*** Material provided ***

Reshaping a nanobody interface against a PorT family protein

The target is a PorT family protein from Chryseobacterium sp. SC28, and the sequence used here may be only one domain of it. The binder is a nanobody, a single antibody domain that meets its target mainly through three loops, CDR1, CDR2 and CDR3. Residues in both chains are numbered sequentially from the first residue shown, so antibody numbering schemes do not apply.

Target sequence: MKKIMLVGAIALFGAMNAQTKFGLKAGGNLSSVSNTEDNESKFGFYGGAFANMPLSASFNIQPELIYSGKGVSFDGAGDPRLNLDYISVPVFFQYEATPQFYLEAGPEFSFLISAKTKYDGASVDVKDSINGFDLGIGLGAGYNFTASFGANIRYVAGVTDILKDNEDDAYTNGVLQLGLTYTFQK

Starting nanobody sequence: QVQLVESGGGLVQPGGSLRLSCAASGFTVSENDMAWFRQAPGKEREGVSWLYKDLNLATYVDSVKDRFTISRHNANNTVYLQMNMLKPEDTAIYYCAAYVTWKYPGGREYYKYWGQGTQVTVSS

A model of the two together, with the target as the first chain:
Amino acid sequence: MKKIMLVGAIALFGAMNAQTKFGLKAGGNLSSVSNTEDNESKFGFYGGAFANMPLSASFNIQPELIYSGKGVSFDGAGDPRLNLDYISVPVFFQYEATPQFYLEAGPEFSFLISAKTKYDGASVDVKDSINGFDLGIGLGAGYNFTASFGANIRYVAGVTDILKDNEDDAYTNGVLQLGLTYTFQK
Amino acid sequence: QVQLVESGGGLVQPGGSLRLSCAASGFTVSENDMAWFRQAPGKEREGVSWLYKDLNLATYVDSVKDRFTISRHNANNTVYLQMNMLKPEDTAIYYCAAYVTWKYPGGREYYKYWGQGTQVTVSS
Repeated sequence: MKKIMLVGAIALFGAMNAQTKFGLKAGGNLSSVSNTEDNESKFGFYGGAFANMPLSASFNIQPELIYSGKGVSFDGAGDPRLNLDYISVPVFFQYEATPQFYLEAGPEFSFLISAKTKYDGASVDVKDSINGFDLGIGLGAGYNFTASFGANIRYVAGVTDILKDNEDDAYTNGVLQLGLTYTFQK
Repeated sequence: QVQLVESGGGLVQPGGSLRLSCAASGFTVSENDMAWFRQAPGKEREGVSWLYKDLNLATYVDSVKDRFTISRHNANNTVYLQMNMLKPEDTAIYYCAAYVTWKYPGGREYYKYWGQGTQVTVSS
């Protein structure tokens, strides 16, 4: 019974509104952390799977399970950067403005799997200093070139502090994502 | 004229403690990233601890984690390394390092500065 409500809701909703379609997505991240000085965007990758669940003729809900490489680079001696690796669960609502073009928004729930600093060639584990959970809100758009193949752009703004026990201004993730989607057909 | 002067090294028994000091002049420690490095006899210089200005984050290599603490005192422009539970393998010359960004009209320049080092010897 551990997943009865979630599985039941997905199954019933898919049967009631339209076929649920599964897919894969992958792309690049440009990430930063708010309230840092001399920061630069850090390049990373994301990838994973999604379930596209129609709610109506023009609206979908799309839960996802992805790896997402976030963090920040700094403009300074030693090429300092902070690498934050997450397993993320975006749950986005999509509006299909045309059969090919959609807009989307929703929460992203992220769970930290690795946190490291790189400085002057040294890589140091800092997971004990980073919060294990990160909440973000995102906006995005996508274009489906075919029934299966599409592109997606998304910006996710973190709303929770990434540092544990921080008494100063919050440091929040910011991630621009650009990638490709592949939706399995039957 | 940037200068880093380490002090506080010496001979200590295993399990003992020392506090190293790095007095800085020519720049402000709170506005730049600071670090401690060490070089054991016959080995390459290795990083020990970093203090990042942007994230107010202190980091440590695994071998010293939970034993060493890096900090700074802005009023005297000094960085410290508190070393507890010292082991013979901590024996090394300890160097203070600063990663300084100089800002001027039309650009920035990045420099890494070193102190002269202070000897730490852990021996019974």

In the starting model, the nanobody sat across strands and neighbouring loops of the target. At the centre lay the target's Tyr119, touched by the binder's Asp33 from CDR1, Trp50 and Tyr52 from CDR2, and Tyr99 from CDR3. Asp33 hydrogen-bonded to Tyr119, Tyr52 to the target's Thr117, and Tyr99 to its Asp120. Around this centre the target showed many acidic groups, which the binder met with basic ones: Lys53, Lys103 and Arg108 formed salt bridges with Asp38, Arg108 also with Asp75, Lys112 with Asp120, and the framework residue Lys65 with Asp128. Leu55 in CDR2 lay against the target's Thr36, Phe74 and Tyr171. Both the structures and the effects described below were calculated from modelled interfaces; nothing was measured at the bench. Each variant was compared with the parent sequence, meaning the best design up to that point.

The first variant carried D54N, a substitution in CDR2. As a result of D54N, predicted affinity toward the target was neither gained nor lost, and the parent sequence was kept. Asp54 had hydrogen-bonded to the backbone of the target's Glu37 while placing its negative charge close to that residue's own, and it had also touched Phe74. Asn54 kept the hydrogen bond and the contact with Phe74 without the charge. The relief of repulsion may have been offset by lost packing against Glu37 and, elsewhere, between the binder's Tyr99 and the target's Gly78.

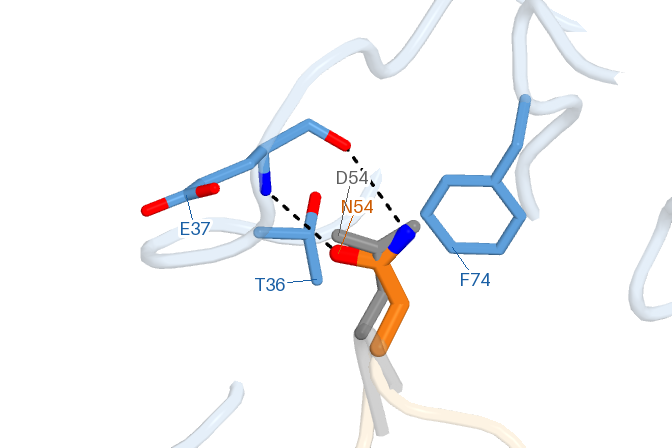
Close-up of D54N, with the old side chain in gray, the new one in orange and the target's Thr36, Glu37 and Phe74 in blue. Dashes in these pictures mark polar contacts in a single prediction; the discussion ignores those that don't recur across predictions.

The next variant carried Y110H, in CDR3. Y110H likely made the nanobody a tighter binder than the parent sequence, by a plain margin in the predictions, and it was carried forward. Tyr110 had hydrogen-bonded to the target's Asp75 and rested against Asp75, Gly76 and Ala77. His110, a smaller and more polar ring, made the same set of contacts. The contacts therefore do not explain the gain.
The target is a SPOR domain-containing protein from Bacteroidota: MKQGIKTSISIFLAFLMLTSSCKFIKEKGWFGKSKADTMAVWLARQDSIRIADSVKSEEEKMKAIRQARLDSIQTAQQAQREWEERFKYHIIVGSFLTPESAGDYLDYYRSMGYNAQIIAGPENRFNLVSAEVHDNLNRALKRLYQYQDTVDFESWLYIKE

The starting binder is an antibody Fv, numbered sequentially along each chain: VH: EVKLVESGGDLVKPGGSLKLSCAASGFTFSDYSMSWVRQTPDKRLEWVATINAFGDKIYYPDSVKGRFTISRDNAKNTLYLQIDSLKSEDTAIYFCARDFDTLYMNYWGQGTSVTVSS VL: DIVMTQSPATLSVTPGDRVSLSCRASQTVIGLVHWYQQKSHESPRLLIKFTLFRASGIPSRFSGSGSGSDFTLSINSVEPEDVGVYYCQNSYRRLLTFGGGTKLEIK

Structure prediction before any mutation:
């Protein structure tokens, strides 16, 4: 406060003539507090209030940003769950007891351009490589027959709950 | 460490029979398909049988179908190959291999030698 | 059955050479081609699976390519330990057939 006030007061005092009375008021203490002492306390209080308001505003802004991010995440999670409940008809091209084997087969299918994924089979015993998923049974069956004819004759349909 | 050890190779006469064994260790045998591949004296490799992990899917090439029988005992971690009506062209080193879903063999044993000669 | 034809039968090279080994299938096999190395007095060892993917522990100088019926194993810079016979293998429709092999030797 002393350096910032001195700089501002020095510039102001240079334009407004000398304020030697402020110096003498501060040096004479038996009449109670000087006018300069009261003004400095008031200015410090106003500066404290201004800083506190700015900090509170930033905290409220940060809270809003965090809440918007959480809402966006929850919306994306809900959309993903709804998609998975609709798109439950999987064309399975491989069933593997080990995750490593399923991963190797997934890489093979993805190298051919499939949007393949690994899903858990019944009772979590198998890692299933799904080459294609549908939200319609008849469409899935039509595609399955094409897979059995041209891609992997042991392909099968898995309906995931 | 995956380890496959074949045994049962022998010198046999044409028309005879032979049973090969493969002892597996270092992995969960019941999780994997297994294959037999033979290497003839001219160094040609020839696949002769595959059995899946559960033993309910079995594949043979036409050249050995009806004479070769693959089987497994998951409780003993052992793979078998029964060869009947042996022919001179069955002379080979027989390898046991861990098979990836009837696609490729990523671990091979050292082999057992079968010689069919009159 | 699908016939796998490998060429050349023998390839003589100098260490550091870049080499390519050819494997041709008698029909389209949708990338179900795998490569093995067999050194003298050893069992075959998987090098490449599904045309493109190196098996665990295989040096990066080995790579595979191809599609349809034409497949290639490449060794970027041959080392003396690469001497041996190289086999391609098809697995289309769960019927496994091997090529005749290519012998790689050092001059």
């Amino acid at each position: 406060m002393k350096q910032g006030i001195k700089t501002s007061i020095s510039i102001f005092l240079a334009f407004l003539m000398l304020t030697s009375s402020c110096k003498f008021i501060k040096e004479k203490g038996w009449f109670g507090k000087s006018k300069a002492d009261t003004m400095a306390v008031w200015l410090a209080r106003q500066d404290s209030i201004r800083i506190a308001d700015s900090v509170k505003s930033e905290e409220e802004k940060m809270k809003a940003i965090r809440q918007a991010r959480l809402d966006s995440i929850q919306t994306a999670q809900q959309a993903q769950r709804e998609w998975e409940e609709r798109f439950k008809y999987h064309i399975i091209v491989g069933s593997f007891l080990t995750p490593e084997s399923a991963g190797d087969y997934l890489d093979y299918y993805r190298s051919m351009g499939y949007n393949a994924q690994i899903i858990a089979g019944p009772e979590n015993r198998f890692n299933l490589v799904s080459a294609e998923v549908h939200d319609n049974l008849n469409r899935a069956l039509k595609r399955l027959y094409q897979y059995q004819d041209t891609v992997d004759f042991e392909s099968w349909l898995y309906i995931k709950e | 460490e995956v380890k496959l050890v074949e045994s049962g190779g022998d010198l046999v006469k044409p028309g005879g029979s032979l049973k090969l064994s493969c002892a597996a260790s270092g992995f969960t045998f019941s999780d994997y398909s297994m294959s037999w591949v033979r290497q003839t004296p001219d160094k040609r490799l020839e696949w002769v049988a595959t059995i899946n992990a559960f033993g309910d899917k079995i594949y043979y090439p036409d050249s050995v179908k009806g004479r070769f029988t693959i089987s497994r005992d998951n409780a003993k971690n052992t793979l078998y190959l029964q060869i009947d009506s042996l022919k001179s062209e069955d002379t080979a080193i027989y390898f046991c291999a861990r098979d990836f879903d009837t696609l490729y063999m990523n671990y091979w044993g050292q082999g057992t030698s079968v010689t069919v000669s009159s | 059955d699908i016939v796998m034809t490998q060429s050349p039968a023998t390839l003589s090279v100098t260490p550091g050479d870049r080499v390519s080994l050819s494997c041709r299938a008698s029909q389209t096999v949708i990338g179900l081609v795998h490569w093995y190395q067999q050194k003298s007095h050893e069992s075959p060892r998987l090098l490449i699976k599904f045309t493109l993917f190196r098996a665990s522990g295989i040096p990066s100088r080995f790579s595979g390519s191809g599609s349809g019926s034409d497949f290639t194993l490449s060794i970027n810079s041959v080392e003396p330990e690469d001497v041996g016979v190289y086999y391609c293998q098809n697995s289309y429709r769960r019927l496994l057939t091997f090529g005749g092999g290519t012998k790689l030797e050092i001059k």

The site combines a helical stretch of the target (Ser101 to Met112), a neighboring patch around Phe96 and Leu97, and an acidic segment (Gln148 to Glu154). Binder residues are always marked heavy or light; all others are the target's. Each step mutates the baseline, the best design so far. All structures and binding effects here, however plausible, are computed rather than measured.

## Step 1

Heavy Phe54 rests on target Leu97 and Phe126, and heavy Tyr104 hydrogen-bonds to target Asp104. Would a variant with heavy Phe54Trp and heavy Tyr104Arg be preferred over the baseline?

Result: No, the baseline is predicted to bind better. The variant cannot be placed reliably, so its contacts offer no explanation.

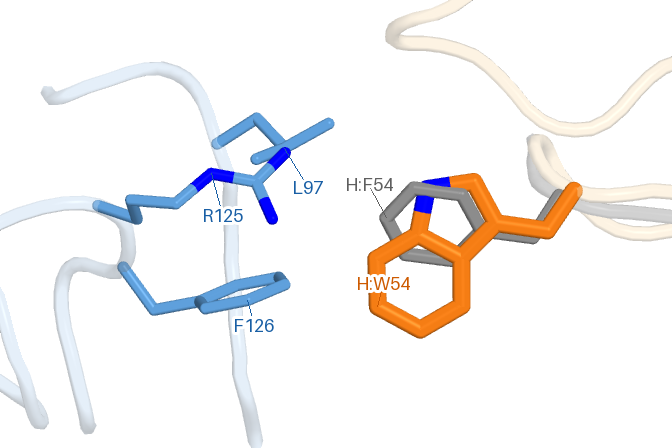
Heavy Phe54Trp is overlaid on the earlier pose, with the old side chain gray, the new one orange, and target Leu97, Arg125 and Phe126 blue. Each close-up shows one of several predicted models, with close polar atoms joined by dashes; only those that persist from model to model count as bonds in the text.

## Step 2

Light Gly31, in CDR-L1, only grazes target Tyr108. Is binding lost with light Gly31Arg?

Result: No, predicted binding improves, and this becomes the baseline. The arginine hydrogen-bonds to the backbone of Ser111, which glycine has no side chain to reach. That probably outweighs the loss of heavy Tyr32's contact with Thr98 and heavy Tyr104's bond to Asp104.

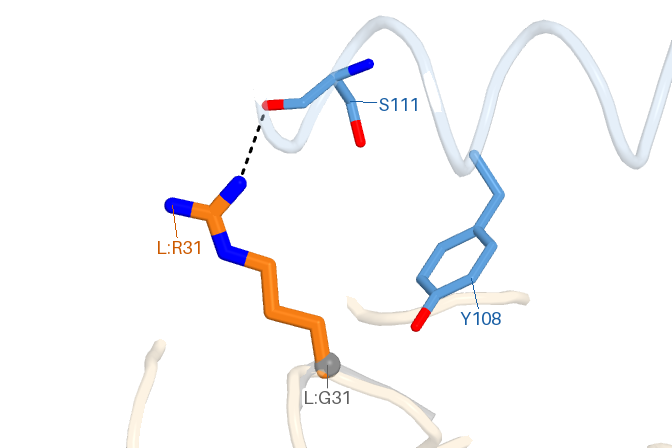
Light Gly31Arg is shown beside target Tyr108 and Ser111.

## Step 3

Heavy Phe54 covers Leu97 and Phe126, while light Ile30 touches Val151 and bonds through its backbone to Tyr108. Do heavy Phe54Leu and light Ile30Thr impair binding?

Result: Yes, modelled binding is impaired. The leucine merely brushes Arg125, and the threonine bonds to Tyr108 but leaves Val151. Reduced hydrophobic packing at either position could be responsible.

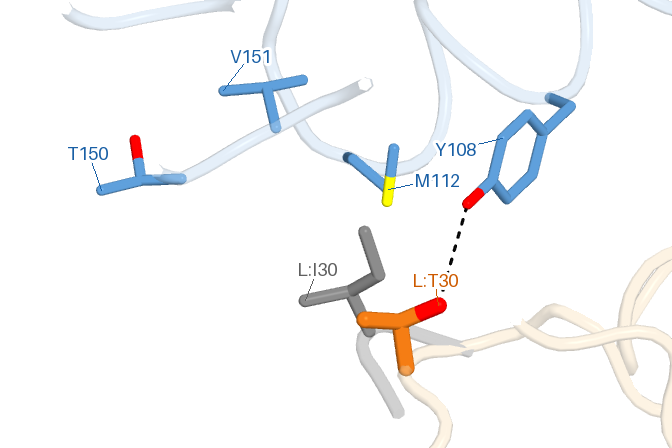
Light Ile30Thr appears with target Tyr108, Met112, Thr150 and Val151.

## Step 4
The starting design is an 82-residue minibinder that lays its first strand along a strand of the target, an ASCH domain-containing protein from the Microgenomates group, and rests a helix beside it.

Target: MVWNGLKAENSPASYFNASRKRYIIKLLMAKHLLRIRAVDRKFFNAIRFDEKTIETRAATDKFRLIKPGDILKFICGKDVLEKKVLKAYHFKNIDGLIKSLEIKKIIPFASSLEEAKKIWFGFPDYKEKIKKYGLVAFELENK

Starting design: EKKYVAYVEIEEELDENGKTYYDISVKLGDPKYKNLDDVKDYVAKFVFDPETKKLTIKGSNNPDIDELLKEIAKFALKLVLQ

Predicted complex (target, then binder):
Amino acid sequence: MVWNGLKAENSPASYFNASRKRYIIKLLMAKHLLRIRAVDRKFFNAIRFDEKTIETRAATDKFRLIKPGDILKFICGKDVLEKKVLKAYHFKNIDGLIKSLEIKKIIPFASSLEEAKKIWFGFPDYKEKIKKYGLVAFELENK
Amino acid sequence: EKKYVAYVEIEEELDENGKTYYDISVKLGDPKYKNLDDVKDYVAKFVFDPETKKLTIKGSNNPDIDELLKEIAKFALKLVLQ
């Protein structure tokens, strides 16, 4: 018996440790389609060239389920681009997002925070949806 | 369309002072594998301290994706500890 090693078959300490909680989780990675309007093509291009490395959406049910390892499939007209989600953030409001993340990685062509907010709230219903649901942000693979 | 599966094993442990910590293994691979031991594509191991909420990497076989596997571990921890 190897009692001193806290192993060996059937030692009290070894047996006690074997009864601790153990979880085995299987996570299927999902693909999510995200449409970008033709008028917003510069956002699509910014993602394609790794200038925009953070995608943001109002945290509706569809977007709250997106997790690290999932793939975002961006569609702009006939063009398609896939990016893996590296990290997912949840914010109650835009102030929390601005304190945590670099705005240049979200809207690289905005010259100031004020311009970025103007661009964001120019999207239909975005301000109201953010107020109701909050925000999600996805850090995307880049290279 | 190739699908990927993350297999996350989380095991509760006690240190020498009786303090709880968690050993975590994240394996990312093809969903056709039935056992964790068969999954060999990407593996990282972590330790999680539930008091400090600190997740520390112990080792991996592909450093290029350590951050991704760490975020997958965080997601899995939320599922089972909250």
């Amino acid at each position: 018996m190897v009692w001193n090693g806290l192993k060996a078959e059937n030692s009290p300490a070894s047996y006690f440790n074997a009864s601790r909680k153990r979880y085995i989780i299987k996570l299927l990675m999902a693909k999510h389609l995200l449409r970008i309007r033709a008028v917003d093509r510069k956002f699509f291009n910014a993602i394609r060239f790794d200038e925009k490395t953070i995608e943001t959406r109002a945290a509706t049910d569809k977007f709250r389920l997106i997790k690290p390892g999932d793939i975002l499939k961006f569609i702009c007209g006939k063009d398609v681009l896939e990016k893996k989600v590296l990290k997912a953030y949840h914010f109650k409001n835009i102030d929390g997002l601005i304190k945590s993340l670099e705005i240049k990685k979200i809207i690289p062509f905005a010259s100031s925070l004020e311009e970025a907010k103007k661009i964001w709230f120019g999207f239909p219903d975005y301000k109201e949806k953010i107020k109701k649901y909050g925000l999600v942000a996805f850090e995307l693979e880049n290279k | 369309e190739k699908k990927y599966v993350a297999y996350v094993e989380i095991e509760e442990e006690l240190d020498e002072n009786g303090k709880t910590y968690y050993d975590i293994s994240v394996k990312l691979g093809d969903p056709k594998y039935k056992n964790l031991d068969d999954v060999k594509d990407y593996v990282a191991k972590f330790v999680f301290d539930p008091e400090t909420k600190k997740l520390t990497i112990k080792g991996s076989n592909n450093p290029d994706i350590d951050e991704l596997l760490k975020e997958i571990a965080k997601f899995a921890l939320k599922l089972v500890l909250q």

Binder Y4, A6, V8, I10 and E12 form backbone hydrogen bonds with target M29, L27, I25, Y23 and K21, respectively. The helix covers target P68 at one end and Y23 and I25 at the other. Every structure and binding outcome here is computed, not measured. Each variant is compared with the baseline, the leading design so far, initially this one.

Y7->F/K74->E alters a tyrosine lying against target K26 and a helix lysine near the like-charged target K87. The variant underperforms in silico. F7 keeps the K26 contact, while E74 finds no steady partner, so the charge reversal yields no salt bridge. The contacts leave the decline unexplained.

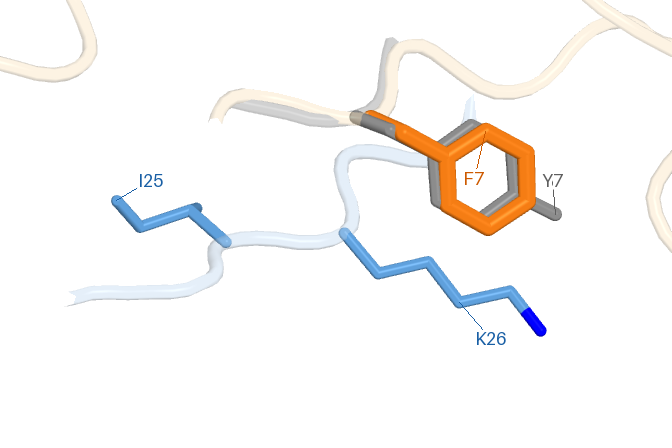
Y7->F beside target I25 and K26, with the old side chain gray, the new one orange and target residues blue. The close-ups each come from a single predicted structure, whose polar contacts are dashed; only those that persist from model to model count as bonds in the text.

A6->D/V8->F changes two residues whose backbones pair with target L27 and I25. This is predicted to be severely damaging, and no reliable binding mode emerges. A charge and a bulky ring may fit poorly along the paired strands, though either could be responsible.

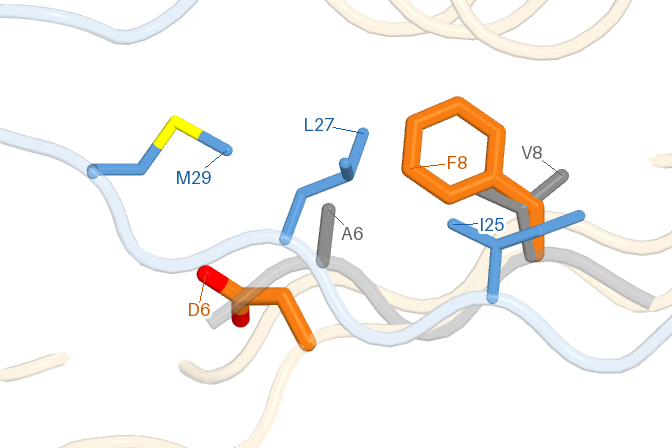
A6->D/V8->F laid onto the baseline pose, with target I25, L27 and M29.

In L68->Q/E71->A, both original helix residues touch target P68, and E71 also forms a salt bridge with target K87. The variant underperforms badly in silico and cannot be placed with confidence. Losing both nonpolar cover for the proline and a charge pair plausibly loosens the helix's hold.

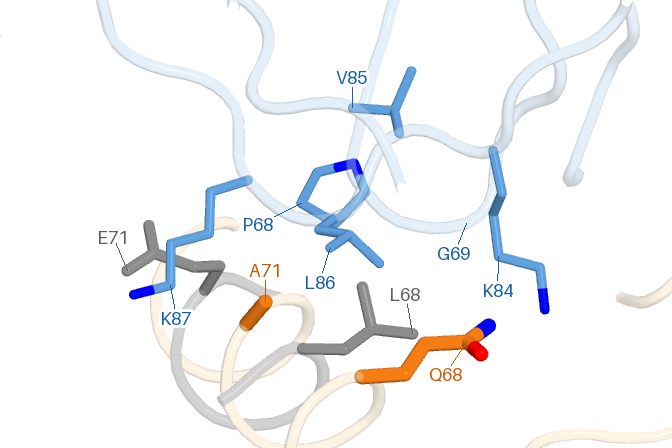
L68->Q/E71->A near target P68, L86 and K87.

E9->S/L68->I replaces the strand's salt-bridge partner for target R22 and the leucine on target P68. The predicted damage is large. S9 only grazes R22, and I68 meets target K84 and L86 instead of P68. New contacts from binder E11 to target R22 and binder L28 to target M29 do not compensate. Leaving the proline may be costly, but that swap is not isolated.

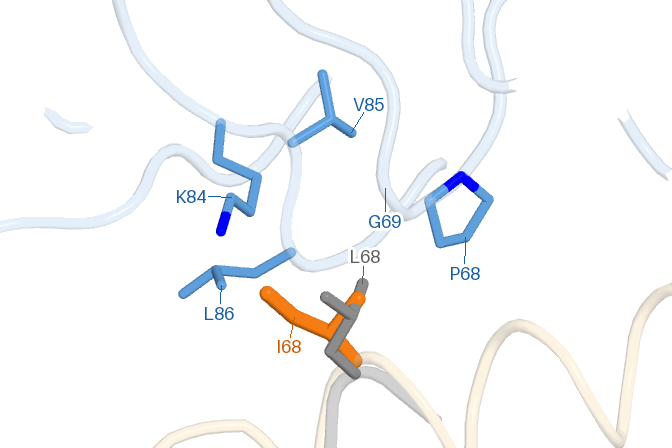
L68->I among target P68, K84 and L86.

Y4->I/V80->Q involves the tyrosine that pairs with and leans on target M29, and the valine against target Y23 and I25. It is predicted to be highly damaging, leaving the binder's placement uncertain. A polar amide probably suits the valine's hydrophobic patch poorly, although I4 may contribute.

*** End of Material provided ***

Problem requirements ▸ Only the lines holding "EKKYVAYVEIEEELDENGKTYYDISVKLGDPKYKNLDDVKDYVAKFVFDPETKKLTIKGSNNPDIDELLKEIAKFALKLVLQ" are wanted, so copy each of them from the material.

Written reply ▸
Starting design: EKKYVAYVEIEEELDENGKTYYDISVKLGDPKYKNLDDVKDYVAKFVFDPETKKLTIKGSNNPDIDELLKEIAKFALKLVLQ
Amino acid sequence: EKKYVAYVEIEEELDENGKTYYDISVKLGDPKYKNLDDVKDYVAKFVFDPETKKLTIKGSNNPDIDELLKEIAKFALKLVLQ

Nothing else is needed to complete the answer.